En esta condición no hay posibilidad de ser ni de hacer mayoría. Es necesario afirmarse en una condición de minoría fuerte e inteligente. Desde hace tiempo vengo sugiriendo, sin gran escucha, la necesidad de revisar la gran estación teórica de los elitistas (…) los únicos que han formulado una crítica de la democracia antes de los totalitarismos. Y si esa crítica de la democracia hubiese sido tenida en cuenta, quizás una corrección de los sistemas democráticos no habría permitido la era de los totalitarismos. La de los elitistas fue una crítica de la democracia no desde el punto de vista del absolutismo.

Aquí, en este punto, la filiación en cambio es la del obrerismo, y paso a aclarar esta afirmación que no parece clara. Pensando y repensando, me parece entender que la clase obrera ha sido la última gran forma de aristocracia social. Minoría en medio del pueblo, sus luchas han cambiado el capitalismo pero no han cambiado el mundo, y la razón de esto está lejos de ser entendida, pero lo que se entiende bien es cómo el partido obrero se ha vuelto luego partido de todo el pueblo y cómo el poder obrero, allí donde ha existido, se ha vuelto gestión popular del socialismo, perdiendo por esta vía la carga destructiva antagonista. Y esto ha sido uno, no el único, de los elementos que han hecho posible la derrota obrera.

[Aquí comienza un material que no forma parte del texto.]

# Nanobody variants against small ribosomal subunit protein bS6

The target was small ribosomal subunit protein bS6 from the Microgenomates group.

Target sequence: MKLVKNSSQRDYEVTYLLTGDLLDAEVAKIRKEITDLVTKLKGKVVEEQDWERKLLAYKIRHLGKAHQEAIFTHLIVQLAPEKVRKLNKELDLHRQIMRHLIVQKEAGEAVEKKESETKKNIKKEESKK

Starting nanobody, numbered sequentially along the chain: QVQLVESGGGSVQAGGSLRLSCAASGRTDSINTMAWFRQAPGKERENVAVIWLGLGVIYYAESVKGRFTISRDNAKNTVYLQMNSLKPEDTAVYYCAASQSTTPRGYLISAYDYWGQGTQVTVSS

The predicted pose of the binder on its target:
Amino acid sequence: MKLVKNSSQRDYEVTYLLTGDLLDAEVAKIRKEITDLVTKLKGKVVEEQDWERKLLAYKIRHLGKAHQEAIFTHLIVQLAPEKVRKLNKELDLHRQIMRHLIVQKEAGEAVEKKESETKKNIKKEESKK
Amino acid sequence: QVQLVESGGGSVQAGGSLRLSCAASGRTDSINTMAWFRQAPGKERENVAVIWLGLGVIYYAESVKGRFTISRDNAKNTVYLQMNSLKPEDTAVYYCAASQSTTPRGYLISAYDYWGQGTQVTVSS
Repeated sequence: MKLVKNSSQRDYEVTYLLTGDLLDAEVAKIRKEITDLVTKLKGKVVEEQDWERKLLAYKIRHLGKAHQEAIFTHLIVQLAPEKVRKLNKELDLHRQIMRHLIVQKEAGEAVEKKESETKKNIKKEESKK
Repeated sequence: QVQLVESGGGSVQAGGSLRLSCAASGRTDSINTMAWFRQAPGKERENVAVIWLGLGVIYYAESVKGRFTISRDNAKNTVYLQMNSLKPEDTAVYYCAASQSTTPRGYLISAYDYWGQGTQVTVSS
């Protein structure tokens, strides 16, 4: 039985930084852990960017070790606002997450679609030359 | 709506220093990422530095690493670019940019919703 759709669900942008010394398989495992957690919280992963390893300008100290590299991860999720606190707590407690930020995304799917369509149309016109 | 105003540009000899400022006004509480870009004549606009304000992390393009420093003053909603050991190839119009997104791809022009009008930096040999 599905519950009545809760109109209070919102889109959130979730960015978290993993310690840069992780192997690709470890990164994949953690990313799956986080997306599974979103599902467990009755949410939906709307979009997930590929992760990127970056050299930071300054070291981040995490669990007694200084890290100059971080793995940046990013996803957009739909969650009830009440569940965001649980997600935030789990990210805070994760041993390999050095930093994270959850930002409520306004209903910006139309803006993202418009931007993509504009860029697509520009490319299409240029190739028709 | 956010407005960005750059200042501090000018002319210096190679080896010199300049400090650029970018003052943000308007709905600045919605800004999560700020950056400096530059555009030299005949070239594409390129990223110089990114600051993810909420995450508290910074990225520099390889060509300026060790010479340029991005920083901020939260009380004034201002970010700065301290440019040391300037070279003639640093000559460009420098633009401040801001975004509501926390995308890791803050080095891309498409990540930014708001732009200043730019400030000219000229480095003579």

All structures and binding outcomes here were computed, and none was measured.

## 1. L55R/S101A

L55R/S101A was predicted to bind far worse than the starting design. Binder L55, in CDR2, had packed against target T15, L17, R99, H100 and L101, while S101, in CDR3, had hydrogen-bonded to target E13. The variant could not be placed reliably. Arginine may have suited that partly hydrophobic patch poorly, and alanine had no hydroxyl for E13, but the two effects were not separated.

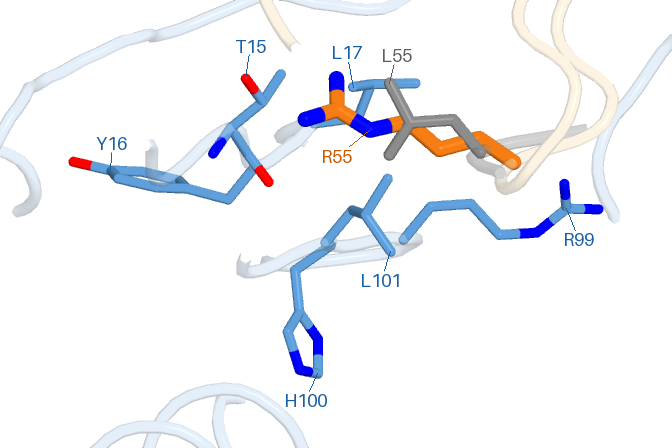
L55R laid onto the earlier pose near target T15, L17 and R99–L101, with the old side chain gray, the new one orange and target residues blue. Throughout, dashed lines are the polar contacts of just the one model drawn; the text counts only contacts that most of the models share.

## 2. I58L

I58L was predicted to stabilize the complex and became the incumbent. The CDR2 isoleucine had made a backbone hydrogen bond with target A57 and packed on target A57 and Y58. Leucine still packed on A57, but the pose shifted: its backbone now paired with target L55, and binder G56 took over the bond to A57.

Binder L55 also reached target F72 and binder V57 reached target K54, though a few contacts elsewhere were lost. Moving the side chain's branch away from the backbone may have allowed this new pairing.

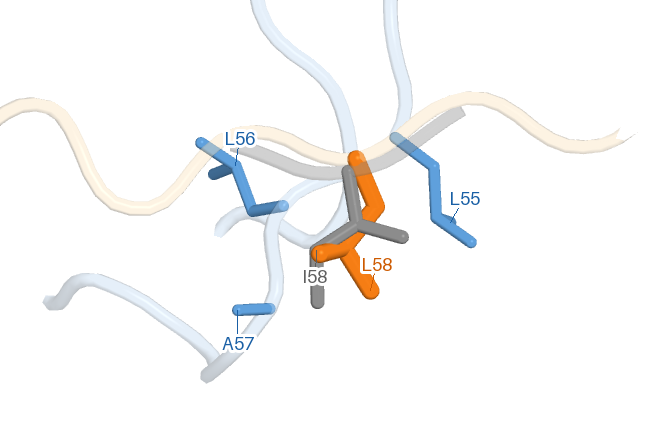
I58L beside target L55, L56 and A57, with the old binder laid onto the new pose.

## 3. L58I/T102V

Concluyo, No sé si la multitud puede entenderse como una aristocracia de masas; si fuese así, estos discursos irían en cierta medida a encontrarse y entonces esta obra de reconstrucción podría dar lugar a un nivel superior. Pero sé también que, si las condiciones que hemos descrito permanecen, el sujeto se enmaraña dentro de esta red. Si la multitud permanece enmarañada en la red de la actual democracia real, creo que no logrará salir de modo resolutivo de la red del poder neoimperial. Una característica contemporánea del Imperio es efectivamente la de ser un Imperio democrático. Si no se ponen en crisis estas condiciones, el propio sujeto no conseguirá maniobrar políticamente de manera eficaz, aquí dentro, con una red alternativa, para otra posible ruptura histórica.